| WORK ITEM |
Return exactly the lines of the records below, starting at the line that contains "The binder's I32" and ending at the line that contains "## Round 8: T57→L and A100→T", with both of those lines kept.

| MATERIALS PROVIDED |
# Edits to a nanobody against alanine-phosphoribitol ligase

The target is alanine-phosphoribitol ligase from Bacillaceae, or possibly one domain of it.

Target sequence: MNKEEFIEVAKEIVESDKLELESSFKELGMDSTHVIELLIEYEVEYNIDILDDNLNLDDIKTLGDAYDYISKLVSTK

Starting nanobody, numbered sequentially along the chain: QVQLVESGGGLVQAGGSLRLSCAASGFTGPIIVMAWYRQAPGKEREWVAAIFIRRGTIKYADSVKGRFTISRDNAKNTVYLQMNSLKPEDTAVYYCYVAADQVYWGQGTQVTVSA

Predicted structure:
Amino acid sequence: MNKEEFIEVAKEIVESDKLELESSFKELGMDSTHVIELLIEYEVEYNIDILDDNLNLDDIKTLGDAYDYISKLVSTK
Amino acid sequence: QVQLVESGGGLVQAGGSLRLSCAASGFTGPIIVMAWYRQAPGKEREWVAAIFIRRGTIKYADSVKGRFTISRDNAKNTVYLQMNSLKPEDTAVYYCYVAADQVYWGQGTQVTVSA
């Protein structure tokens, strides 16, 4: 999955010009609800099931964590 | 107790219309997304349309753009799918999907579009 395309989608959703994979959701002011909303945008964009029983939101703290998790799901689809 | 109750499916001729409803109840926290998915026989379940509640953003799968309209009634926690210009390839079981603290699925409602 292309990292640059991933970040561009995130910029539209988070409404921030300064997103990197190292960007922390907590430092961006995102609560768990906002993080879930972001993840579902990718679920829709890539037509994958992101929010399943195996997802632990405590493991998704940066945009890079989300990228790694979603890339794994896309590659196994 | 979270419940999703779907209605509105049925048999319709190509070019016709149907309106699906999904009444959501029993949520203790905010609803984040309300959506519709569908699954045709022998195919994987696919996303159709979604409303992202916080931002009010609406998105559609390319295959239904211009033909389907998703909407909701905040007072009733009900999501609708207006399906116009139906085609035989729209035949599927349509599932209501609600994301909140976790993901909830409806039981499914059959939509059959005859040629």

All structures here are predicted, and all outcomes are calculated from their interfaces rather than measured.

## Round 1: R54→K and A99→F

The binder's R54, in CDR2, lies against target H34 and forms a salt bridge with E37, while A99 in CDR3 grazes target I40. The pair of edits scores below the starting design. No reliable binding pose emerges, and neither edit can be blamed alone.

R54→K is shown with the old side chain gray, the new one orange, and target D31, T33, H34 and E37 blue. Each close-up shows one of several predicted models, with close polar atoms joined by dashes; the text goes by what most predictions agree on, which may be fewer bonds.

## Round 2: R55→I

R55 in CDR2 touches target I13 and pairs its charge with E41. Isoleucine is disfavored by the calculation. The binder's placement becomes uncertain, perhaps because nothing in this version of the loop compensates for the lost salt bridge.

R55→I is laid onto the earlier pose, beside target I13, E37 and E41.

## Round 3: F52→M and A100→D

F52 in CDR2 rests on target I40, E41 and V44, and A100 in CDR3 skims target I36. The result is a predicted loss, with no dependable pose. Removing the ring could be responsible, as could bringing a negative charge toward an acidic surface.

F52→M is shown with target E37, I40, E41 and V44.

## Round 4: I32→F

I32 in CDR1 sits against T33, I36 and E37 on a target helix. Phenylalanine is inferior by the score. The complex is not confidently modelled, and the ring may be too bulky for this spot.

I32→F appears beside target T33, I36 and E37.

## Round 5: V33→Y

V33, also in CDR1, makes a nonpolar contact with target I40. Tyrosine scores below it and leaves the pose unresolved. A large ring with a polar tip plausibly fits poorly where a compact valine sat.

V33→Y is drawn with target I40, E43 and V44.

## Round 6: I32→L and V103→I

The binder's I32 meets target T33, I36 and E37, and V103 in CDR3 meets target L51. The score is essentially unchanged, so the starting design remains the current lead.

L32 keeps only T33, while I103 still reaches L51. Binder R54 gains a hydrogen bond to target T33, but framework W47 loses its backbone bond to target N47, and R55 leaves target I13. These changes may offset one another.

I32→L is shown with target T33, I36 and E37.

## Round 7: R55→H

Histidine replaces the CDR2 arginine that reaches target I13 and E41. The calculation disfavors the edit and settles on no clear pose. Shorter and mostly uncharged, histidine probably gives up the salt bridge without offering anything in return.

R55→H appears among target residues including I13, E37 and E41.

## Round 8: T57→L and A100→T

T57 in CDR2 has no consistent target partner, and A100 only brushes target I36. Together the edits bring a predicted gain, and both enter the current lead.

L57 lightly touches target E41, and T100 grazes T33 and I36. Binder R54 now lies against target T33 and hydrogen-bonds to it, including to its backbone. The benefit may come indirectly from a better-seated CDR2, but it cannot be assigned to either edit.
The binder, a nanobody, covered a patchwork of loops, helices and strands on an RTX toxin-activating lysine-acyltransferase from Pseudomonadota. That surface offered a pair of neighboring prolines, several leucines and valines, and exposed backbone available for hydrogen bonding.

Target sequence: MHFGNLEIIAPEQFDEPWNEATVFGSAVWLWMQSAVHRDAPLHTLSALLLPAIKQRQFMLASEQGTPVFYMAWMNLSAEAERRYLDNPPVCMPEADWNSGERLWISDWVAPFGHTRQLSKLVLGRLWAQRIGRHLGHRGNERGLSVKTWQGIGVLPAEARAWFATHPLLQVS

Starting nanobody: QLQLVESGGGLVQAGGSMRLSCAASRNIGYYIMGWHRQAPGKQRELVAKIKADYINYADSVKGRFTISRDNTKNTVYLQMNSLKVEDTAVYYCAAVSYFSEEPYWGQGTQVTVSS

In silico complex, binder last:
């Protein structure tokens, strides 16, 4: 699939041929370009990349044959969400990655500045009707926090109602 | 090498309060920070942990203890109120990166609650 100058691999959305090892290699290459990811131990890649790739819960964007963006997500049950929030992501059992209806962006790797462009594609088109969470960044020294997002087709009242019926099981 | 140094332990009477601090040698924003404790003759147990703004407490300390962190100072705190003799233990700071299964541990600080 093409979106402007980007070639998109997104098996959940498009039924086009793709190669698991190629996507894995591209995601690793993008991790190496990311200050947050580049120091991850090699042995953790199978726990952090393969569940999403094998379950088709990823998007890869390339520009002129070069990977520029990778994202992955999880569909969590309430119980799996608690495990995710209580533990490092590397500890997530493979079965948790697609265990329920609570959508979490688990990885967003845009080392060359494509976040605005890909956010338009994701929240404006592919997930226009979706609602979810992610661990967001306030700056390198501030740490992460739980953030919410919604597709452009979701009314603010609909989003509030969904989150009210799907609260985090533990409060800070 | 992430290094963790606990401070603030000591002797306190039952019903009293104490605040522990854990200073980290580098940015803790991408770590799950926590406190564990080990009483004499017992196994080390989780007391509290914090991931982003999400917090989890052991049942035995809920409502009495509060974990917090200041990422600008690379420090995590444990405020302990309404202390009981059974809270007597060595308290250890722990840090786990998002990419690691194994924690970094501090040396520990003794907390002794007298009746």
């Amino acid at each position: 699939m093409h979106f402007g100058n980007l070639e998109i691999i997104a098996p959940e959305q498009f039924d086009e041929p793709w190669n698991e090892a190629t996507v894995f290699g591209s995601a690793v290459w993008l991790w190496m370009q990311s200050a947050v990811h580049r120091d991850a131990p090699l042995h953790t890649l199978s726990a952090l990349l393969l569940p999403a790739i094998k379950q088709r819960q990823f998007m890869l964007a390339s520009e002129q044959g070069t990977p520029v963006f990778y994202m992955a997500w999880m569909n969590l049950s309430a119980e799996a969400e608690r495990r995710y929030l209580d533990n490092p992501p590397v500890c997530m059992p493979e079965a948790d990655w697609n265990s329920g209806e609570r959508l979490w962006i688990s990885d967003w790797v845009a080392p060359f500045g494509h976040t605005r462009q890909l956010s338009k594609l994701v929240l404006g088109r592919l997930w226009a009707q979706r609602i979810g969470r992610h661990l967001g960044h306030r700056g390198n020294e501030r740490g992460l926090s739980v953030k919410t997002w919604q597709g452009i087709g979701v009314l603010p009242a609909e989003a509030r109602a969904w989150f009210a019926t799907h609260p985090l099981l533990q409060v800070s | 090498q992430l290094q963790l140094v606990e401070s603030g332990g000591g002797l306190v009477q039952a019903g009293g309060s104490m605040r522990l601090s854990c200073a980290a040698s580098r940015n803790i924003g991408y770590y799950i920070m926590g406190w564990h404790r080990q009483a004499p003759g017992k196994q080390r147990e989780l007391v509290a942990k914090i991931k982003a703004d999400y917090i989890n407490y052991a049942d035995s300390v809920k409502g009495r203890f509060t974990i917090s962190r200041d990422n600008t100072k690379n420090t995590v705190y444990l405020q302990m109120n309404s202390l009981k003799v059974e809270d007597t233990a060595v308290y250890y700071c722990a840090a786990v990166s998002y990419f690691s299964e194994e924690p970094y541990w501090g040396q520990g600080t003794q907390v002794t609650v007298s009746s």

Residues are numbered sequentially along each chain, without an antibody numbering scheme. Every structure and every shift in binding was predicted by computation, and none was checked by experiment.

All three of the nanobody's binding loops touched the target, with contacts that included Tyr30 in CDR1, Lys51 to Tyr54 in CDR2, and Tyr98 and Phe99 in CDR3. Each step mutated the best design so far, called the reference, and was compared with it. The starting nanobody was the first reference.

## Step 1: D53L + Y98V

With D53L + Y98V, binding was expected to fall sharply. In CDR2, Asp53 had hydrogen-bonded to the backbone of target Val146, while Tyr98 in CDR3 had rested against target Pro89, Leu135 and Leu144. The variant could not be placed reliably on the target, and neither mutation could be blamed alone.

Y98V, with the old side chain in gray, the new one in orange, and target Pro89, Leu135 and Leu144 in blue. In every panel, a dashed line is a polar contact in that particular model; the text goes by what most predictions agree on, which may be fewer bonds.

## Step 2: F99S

| TASK SOLUTION |
The binder's I32 meets target T33, I36 and E37, and V103 in CDR3 meets target L51. The score is essentially unchanged, so the starting design remains the current lead.

L32 keeps only T33, while I103 still reaches L51. Binder R54 gains a hydrogen bond to target T33, but framework W47 loses its backbone bond to target N47, and R55 leaves target I13. These changes may offset one another.

I32→L is shown with target T33, I36 and E37.

## Round 7: R55→H

Histidine replaces the CDR2 arginine that reaches target I13 and E41. The calculation disfavors the edit and settles on no clear pose. Shorter and mostly uncharged, histidine probably gives up the salt bridge without offering anything in return.

R55→H appears among target residues including I13, E37 and E41.

## Round 8: T57→L and A100→T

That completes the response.